Радищев всматривался в желтое угасающее лицо Ушакова и понимал, что конец близок. Но врач молчал, он знал, что надежда и утешение часто спасают человека, а правда убивает.
— Не думай, — сказал Федор Васильевич, — что, возвещая мне смерть, дух мой приведешь в трепет. Днем раньше умрем, днем позже — не все ли равно, можно ли соразмерять это с вечностью. Почитай Сенеку, ты увидишь, что я прав.
Федор Васильевич глядел прямо и ждал ответа. Врач молчал, Радищев замер, пораженный необыкновенной сценой.
— Пусть будет по-твоему, — сказал врач сурово. — Более двух суток жизни не могу обещать тебе.
Радищев с ужасом смотрел на Ушакова. Но тот спокойно взял врача за руку:
— Благодарю. Нелицемерный ответ твой почитаю истинным знаком нашей дружбы. Прости в последний раз и оставь меня.
Ушаков велел позвать всех. Многие вошли со слезами на глазах.
— Час пришел, расстаемся. Хочу надеяться, что в суете вы не растратите доброе и высокое, что есть в вас. Прощайте.
Он попросил на время оставить одного, а через час позвал Радищева:
— Возьми мои бумаги, употреби их, как тебе захочется. Помни, что я тебя любил. Помни и о том, что в жизни надо иметь правила, чтобы быть блаженным. Должно быть тверду в мыслях, чтобы жить и умирать бестрепетно.
Александр с трудом удерживал рыдания. Ушаков ласково улыбнулся:
— Ну, вот и все.
На исходе дня ему стало совсем плохо. Антонов огонь сжигал тело, на коже появились черные пятна. Пришел врач.
— Дай мне яду, — чуть слышно прошептал Федор Васильевич.

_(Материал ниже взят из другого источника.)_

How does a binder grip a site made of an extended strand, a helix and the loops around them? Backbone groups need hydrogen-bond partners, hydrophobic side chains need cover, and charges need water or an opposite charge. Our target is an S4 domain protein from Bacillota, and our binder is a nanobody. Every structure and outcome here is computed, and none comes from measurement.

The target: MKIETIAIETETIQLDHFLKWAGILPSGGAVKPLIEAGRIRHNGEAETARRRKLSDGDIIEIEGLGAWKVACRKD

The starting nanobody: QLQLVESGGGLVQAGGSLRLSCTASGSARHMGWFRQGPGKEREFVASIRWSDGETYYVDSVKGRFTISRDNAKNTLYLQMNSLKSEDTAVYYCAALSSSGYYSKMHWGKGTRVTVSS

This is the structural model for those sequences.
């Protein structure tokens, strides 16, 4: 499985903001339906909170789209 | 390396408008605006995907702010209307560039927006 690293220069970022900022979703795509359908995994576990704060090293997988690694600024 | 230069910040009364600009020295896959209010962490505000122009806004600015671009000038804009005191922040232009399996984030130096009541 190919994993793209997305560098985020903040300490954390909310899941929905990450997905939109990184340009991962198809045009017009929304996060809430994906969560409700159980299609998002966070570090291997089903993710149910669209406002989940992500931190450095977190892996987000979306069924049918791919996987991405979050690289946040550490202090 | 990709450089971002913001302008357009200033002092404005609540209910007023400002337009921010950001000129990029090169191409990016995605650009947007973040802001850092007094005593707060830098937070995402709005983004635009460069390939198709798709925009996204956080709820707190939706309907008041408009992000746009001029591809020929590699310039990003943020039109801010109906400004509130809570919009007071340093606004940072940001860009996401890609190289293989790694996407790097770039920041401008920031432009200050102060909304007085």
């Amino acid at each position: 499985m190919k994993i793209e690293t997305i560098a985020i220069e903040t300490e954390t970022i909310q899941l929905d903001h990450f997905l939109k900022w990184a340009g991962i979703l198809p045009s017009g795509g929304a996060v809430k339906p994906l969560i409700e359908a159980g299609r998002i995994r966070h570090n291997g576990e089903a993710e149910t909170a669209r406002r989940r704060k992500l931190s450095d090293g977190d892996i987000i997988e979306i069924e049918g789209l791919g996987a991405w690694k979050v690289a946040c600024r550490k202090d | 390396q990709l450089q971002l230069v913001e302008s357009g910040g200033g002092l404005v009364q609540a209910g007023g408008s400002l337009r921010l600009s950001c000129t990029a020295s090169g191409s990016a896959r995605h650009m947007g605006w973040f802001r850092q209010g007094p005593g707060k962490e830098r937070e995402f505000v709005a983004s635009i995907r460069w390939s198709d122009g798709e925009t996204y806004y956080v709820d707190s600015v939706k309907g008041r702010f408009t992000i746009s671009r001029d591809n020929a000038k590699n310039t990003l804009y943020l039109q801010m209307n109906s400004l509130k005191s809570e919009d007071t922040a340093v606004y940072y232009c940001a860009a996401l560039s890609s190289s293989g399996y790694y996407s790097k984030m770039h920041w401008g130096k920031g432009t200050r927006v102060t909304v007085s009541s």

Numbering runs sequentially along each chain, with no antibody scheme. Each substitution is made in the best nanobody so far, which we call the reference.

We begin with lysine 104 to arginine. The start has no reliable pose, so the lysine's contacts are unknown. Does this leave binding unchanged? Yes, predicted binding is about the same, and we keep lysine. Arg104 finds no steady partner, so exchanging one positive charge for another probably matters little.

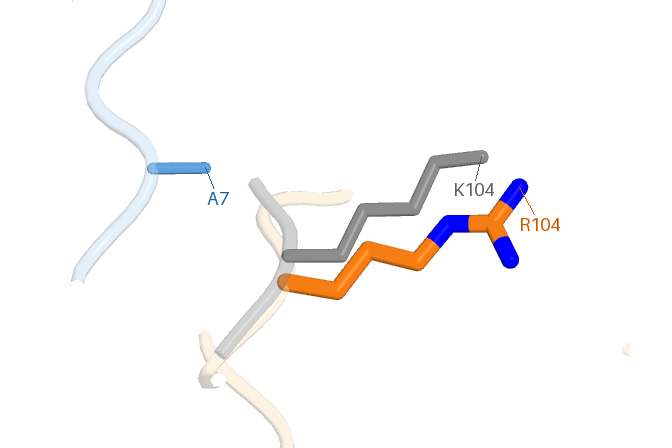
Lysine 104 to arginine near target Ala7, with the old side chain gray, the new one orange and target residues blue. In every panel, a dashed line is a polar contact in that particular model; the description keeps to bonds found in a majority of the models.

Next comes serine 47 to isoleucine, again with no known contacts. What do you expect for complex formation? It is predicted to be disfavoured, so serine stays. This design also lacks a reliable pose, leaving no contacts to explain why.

Врач отрицательно покачал головой.
— Дай, пожалей…
Врач молчал. Радищев тоже оставался недвижим.
Всю жизнь он потом вспоминал этот миг, корил себя: надо было внять просьбе Ушакова, который, читая Плутарха, часто приводил слова идущего на смерть Катона как свидетельство великого мужества: «Иного выхода я не вижу…»

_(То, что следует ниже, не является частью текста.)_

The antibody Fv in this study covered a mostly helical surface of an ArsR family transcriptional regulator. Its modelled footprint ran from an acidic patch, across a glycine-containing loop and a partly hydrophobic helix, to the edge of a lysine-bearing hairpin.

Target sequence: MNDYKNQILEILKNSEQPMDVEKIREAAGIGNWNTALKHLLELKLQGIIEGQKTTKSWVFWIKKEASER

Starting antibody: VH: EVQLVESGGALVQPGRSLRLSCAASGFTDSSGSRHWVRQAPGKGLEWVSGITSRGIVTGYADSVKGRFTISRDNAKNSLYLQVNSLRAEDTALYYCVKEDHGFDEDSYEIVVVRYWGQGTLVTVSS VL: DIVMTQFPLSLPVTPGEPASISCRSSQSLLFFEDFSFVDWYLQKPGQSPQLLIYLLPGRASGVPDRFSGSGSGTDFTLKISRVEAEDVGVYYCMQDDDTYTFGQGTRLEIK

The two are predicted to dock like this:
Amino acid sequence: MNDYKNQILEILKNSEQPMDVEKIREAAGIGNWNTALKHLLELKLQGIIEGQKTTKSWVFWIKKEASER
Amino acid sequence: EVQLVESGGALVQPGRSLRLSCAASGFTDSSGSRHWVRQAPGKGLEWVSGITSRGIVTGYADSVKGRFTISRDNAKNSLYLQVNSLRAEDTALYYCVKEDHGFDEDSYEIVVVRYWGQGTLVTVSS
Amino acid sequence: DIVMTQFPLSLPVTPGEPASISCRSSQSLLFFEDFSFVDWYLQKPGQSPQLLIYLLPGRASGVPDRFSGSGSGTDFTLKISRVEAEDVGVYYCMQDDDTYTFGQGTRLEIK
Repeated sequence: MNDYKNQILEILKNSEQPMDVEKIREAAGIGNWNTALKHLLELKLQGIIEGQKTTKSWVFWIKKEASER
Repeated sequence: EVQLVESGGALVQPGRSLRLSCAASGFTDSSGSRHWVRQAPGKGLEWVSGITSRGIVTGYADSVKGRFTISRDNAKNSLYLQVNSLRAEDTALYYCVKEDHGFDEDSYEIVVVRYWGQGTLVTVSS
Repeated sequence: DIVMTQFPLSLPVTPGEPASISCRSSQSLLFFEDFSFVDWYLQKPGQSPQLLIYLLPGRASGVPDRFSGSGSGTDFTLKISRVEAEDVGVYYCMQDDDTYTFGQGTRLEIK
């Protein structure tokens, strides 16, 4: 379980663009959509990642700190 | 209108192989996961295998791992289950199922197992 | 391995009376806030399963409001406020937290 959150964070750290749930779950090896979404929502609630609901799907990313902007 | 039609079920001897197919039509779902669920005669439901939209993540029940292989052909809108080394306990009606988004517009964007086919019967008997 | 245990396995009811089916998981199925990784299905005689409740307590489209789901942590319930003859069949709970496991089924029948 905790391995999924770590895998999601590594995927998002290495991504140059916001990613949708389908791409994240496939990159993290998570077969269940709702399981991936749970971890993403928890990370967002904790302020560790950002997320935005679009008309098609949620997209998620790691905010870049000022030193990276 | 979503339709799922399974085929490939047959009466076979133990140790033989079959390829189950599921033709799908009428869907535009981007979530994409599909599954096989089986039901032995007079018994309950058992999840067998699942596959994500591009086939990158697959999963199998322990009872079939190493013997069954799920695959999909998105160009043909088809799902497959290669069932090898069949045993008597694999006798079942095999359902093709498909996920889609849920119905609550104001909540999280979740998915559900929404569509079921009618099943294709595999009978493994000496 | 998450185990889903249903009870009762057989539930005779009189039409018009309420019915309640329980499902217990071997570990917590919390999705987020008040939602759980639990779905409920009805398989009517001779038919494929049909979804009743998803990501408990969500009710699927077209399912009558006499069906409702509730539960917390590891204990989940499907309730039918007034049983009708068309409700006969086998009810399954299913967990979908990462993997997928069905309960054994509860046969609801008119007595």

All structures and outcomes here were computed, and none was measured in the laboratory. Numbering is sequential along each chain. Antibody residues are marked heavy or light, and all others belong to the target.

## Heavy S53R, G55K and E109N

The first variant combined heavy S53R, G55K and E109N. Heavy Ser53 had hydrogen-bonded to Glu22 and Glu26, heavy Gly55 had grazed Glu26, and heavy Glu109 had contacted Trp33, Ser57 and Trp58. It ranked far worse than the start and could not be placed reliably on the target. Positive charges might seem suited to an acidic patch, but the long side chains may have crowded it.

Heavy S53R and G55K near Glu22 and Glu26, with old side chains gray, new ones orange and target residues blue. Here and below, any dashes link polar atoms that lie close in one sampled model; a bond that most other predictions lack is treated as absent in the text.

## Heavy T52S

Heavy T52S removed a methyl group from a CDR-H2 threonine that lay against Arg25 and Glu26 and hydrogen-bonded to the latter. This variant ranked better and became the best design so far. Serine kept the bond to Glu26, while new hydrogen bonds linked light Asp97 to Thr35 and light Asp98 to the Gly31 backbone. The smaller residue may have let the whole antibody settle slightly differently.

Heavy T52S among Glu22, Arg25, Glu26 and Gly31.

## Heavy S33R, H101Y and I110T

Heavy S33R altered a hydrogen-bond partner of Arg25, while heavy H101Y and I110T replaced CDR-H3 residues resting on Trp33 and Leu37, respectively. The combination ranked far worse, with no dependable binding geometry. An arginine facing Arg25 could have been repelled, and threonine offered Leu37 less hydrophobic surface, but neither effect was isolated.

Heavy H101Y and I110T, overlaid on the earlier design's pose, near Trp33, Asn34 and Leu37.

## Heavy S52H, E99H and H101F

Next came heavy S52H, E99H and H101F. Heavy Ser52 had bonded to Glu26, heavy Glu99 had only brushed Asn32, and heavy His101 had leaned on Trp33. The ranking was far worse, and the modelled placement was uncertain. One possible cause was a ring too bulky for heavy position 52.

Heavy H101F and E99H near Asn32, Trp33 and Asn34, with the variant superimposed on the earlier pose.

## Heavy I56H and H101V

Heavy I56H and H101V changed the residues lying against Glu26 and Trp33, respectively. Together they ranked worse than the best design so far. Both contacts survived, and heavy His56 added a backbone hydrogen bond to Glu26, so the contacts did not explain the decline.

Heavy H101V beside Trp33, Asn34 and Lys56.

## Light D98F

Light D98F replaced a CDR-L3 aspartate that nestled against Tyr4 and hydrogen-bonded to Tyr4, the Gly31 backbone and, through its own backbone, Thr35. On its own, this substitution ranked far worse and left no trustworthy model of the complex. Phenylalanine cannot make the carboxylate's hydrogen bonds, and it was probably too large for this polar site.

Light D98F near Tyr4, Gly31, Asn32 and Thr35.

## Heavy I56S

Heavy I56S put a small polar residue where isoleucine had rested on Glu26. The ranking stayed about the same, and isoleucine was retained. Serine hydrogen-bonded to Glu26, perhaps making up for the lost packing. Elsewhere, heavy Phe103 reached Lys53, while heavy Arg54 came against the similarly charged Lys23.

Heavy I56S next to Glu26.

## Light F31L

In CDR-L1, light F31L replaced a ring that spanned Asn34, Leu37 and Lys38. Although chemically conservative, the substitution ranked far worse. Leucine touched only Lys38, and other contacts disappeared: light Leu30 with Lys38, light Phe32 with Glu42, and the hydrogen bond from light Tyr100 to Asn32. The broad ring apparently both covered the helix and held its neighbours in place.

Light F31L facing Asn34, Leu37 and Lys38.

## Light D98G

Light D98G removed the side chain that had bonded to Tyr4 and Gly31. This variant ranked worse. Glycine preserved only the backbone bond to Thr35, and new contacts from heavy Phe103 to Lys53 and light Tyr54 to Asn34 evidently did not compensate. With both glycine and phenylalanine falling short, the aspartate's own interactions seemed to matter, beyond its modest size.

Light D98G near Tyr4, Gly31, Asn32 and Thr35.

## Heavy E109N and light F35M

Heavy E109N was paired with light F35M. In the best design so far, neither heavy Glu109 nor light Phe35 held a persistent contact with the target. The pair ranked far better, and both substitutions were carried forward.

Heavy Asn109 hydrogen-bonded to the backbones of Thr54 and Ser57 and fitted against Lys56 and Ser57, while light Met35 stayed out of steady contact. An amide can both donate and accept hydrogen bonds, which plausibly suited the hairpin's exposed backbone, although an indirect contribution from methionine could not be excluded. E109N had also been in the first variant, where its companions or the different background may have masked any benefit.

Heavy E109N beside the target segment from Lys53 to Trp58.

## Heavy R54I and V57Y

Но тогда он не мог шевельнуться.
Утром Ушаков скончался. Они похоронили его на городском кладбище, в нескольких шагах от громадного дуба, словно в надежде, что соседство этого пятисотлетнего гиганта продлит короткую жизнь их старшего друга.
Он остался в немецкой земле, их ожидал обратный путь — в Россию.
ДЕРЗОСТНЫЙ ДОКЛАД
Рубановские давали бал. Василий Кириллович обессилел от хлопот и приготовлений, и если бы не помощь брата Андрея Кирилловича, недавно вернувшегося из Лейпцига, где проходил курс наук, то вместо бала, как слезно шутил хозяин дома, «случились бы похороны».
Однако празднество надо было устраивать: как-никак одна дочь на выданье, и еще две подрастают. Да и от соседа Найдорфа нельзя отстать: скупой немец, а такую ассамблею на прошлой неделе раскатил, что весь Петербург о том судачит и сама императрица позавидовала.